Chapter 6: Milk Industry

An Industrial Product

Fresh milk had become largely automated and fully modern by the middle of the twentieth century. A modern industrial system dominated by fewer and larger corporations grew to provide this pure, natural product that had formerly come from numerous small farms and distributers. In the consolidation that followed, a few firms took an ever larger role in the city’s economy. Sheffield Farms, Borden’s and the United States Dairy Products Company were known as the “Big Three.” By the 1920s, they held more than 60 percent of the city’s dairy business. Skeptical of monopolies, many complained that the “milk trust” was fixing high prices. Workers sometimes went on strike for higher wages and better benefits. But for most consumers, the assurances of safety and healthfulness that the large companies could provide overshadowed other concerns. The final compromise solution involved government regulation of pricing, a mixed set of inspection and certification processes, and the universal enforcement of pasteurization. By 1925, it was proudly proclaimed that “New York City is now said to have the best milk supply of any large city in the world.”

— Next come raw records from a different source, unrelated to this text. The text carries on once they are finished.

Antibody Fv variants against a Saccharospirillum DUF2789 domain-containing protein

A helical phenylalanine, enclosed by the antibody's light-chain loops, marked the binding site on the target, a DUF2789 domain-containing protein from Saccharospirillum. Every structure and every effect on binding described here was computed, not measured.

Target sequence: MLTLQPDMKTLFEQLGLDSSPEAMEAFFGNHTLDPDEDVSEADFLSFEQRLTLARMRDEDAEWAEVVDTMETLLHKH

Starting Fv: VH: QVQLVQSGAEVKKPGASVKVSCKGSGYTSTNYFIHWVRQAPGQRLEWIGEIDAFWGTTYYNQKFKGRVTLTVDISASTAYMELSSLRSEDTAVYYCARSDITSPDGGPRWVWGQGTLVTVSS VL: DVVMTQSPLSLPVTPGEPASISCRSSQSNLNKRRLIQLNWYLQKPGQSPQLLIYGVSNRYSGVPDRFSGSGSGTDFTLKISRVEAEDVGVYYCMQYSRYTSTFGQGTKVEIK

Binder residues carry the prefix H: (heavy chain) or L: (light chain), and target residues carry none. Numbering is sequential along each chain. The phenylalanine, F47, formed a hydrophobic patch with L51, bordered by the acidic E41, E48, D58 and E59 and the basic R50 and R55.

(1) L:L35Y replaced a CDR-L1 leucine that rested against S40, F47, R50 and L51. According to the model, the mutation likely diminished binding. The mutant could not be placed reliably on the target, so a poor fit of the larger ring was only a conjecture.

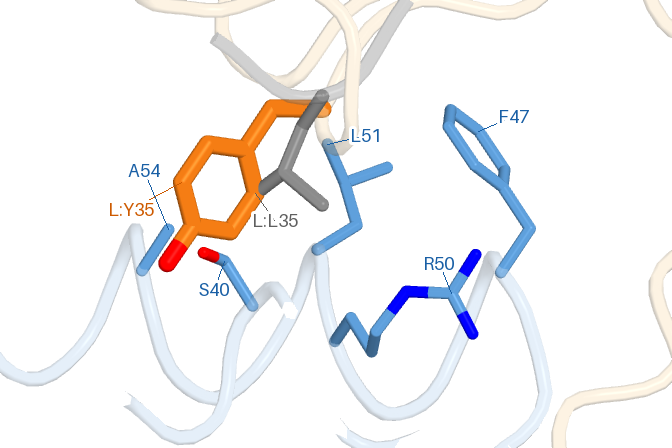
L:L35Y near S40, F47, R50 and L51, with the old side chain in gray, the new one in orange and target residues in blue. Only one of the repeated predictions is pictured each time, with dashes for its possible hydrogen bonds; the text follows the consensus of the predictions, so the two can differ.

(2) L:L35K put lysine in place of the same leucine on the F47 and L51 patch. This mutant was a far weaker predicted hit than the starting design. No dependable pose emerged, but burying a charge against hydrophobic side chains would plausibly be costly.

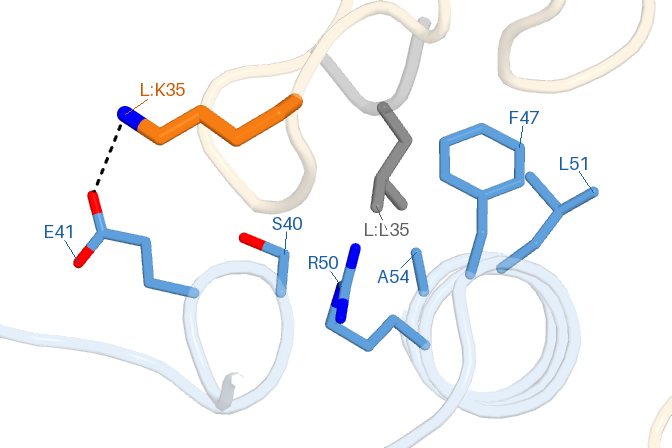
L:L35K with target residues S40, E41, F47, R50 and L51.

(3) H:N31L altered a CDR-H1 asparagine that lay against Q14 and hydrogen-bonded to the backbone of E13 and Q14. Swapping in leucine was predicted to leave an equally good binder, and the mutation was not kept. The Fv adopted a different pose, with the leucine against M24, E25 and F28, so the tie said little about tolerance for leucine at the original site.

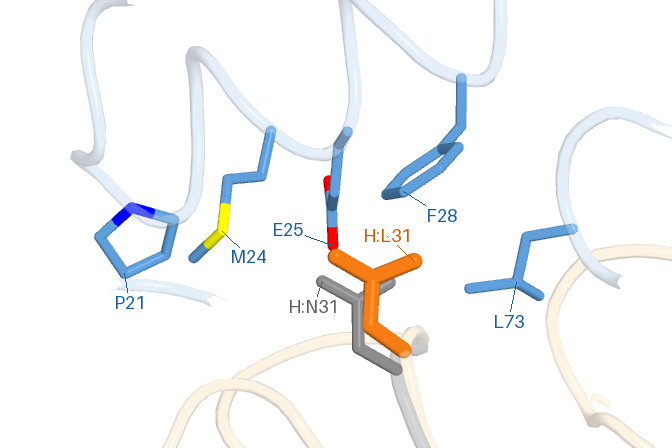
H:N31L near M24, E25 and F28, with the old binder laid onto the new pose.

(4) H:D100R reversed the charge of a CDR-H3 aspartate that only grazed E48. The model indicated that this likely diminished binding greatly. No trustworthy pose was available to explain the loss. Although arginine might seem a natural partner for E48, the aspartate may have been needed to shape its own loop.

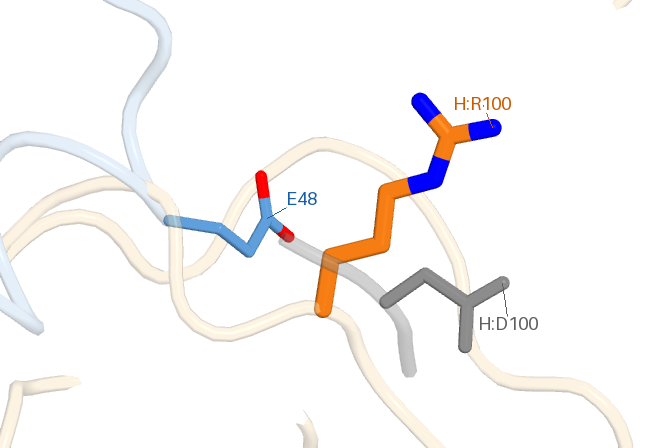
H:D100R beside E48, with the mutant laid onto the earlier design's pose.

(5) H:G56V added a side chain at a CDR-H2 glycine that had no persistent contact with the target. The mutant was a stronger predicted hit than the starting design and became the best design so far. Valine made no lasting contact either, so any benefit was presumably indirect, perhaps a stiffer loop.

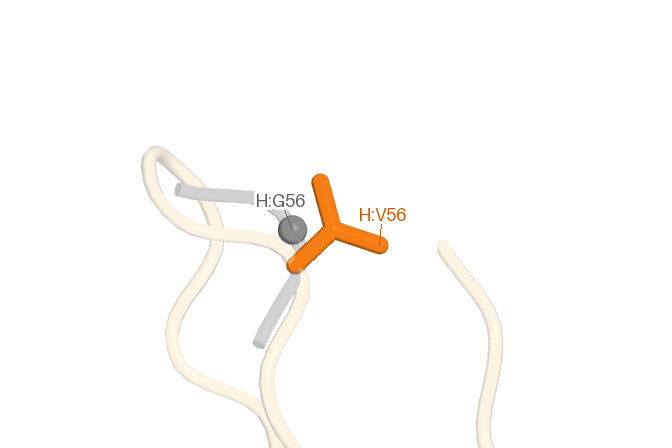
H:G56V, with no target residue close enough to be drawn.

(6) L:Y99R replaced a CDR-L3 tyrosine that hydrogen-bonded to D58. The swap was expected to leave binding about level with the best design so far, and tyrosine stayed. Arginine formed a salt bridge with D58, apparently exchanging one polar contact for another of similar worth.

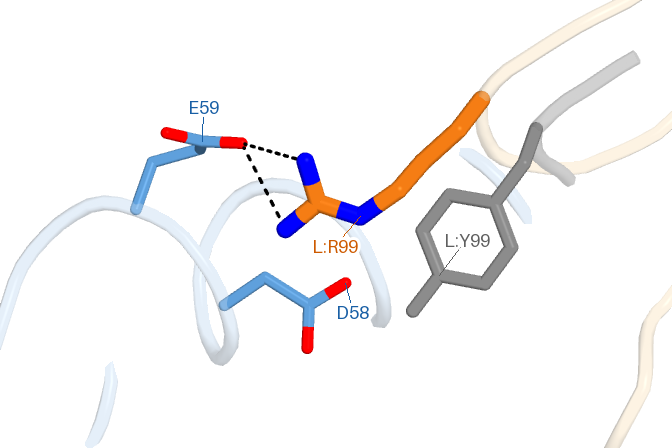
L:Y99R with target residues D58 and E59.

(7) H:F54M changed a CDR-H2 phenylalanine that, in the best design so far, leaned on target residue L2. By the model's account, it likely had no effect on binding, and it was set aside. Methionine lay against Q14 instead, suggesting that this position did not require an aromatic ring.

"The Sheffield Farms plant on 125th Street is almost operatic. It looks theatrical. It had an observatory so people were able to have direct access from the street to come in and just watch the mechanical process of the milk being bottled and packed and carted off. It was an industrial ballet that was absolutely fascinating to people at the time."


 

Eric K. Washington, author of Manhattanville: Old Heart of West Harlem

The business of producing, processing and distributing milk became a massive endeavor involving a quarter of a million workers. For New York City’s children to receive the milk they needed required 450,000 cows in states across the northeast, and in Canada. Eleven different railroads then transported the milk to 343 pasteurizing plants in the five boroughs. After being purified and bottled, the milk was loaded onto 5,500 wagons before finally being delivered to individual customers or stores.

In the 1930s and 1940s, the newly reformed product was embraced by an ever-wider circle of consumers. No longer just for children, adults began to drink milk, too; this led  to the rise of a fad for Dairy Bars that took hold in the city and promised a healthy alternative to the typical lunch-counter fare. Uptowners took note. On West 135th Street, an entrepreneur opened Rose’s Dairy Lunch, the “Only Colored Dairy Lunch in New York,” which thrived by selling healthy food to local residents. The Amsterdam News, Harlem’s most-famous African American newspaper, reported that “improved methods of pasteurization, handling and distribution of milk have been the greatest help in safeguarding the purity of this important article of food,” and urged its readers to “Drink more Milk!”